#### Problem description:
Search the material below for the string "added" and copy each line where it appears.

[[ Data section open ]]

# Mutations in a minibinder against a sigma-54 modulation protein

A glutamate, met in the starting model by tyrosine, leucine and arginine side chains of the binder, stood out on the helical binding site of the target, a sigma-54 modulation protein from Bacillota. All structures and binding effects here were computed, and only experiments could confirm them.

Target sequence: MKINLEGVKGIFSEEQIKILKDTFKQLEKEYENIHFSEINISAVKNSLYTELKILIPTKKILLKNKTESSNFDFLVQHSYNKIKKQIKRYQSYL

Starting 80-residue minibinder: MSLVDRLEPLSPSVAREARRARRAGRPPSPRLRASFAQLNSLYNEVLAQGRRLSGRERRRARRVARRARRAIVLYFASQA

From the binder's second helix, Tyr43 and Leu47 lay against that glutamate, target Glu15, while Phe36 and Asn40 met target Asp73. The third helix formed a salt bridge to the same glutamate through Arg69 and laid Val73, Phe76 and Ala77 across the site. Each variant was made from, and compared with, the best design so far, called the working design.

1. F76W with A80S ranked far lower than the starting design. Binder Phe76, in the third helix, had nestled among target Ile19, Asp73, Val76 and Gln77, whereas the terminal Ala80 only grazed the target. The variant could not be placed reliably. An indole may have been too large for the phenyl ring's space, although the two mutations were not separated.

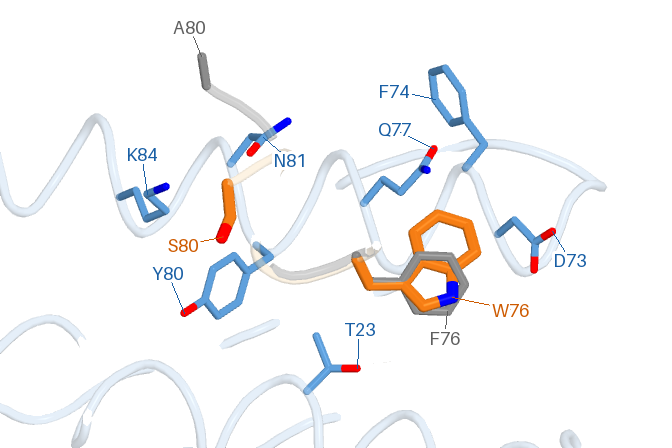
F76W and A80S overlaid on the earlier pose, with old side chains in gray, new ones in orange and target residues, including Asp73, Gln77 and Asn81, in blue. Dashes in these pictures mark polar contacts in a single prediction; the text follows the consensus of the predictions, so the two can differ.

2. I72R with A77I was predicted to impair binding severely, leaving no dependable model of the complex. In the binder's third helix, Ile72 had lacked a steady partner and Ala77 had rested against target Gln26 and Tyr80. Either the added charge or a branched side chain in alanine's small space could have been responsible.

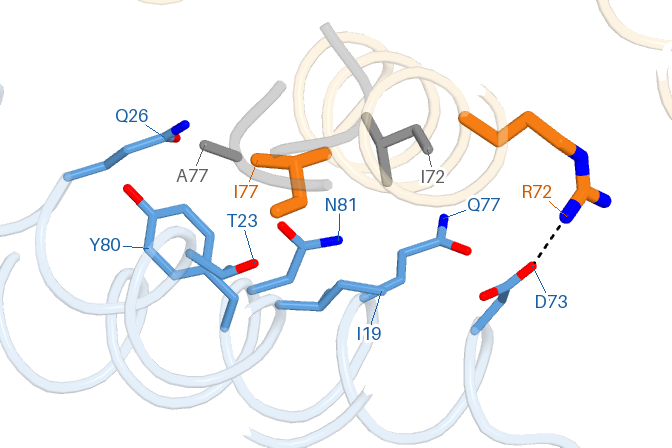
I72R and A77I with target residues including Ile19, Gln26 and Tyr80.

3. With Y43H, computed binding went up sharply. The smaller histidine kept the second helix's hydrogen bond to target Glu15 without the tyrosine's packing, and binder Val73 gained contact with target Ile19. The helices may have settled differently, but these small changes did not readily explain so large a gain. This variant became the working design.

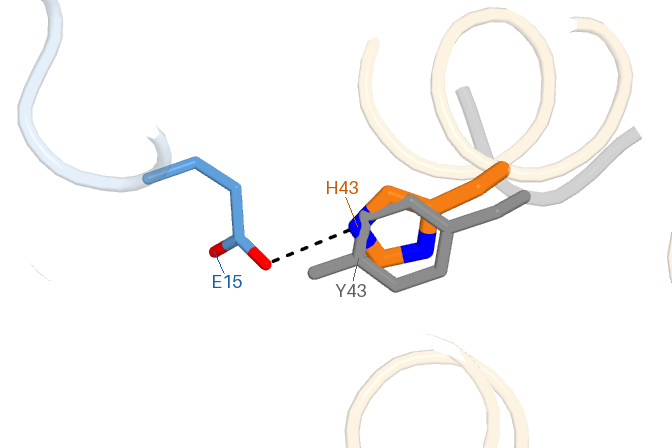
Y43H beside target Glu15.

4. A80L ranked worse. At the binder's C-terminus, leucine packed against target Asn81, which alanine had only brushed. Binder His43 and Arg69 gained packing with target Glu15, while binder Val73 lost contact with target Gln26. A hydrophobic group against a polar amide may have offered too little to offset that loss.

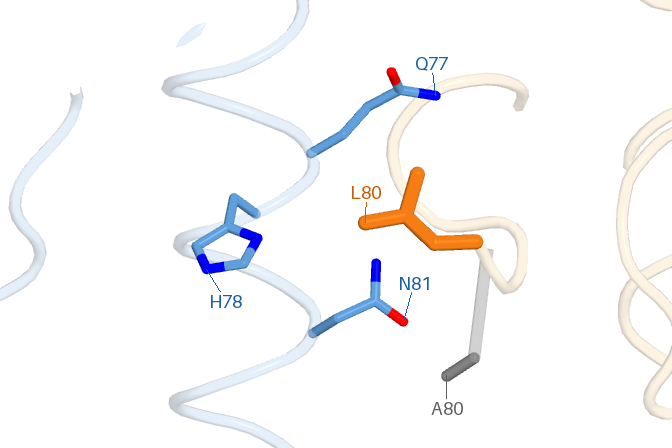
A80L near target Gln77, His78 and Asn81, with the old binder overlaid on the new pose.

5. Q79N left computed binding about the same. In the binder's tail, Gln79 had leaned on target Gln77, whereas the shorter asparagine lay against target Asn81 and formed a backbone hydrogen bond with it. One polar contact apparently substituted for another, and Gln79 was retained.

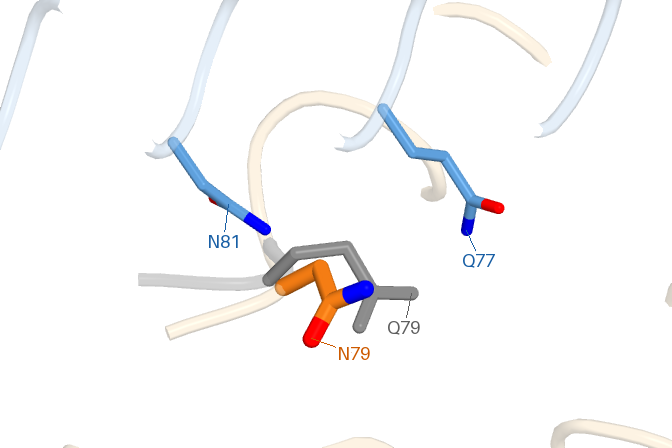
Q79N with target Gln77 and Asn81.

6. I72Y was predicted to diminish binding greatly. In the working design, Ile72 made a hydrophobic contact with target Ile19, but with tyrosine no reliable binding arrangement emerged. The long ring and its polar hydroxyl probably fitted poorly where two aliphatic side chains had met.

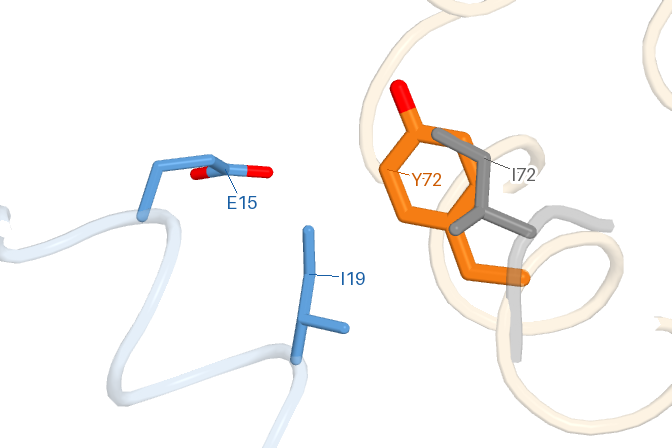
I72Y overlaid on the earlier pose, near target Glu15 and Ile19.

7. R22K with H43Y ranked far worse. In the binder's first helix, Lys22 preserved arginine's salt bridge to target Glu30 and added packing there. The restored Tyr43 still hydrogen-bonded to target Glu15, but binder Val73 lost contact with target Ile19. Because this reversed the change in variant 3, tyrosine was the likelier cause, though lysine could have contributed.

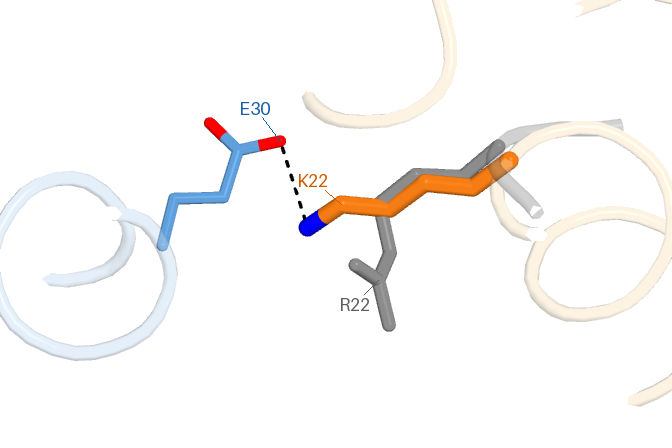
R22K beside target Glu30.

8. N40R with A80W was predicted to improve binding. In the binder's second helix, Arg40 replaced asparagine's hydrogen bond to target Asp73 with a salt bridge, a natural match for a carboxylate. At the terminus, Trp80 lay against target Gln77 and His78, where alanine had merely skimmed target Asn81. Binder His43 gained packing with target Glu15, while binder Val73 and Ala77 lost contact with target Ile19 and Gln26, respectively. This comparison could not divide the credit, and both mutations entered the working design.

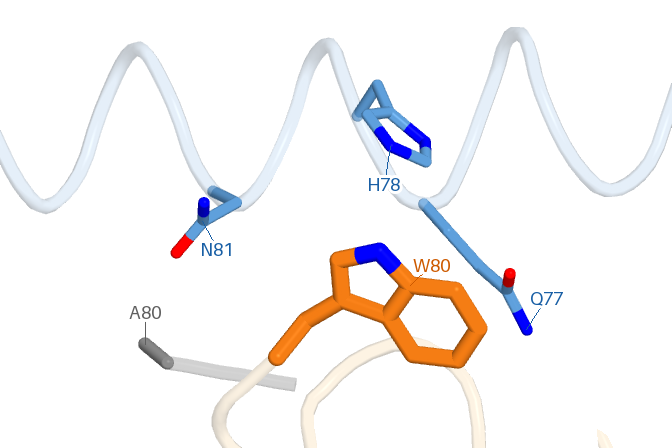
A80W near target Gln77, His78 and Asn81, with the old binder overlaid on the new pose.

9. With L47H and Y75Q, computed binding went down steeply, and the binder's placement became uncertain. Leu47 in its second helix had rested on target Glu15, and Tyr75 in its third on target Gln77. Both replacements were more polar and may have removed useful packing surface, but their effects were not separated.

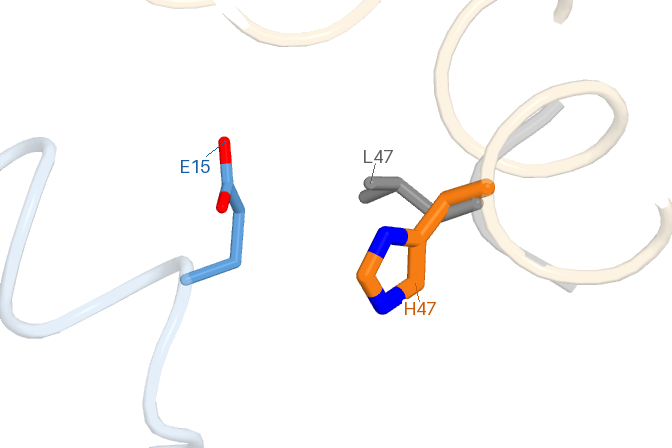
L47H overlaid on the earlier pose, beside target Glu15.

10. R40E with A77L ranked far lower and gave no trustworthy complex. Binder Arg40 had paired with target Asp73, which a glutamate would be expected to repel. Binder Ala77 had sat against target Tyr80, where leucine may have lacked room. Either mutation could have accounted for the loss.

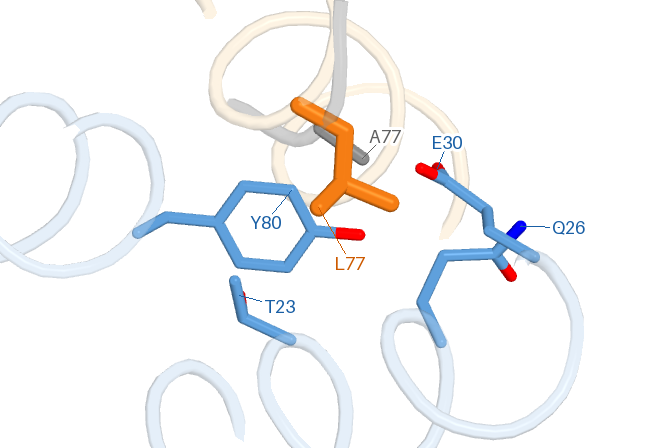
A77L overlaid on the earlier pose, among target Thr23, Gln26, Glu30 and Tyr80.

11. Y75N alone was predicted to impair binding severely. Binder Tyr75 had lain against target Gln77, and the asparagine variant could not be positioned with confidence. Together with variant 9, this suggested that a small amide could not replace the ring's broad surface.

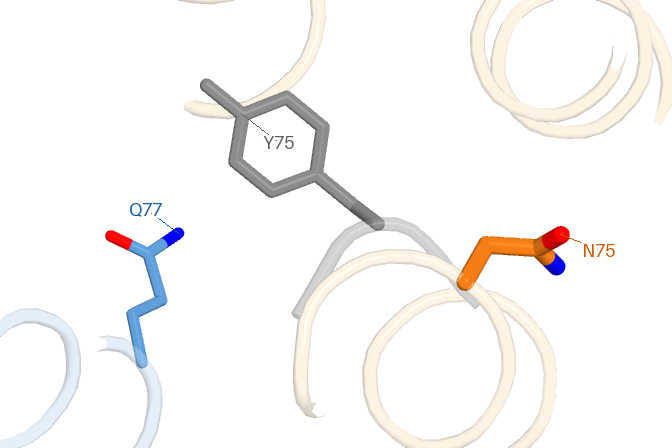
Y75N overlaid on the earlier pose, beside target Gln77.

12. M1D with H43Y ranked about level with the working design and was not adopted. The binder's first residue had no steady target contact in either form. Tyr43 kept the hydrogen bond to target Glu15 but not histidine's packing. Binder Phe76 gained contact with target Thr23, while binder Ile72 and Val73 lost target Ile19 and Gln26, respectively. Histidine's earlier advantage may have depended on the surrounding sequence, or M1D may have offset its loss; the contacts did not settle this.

[[ Data section closed ]]

#### Exercise result:
2. I72R with A77I was predicted to impair binding severely, leaving no dependable model of the complex. In the binder's third helix, Ile72 had lacked a steady partner and Ala77 had rested against target Gln26 and Tyr80. Either the added charge or a branched side chain in alanine's small space could have been responsible.
7. R22K with H43Y ranked far worse. In the binder's first helix, Lys22 preserved arginine's salt bridge to target Glu30 and added packing there. The restored Tyr43 still hydrogen-bonded to target Glu15, but binder Val73 lost contact with target Ile19. Because this reversed the change in variant 3, tyrosine was the likelier cause, though lysine could have contributed.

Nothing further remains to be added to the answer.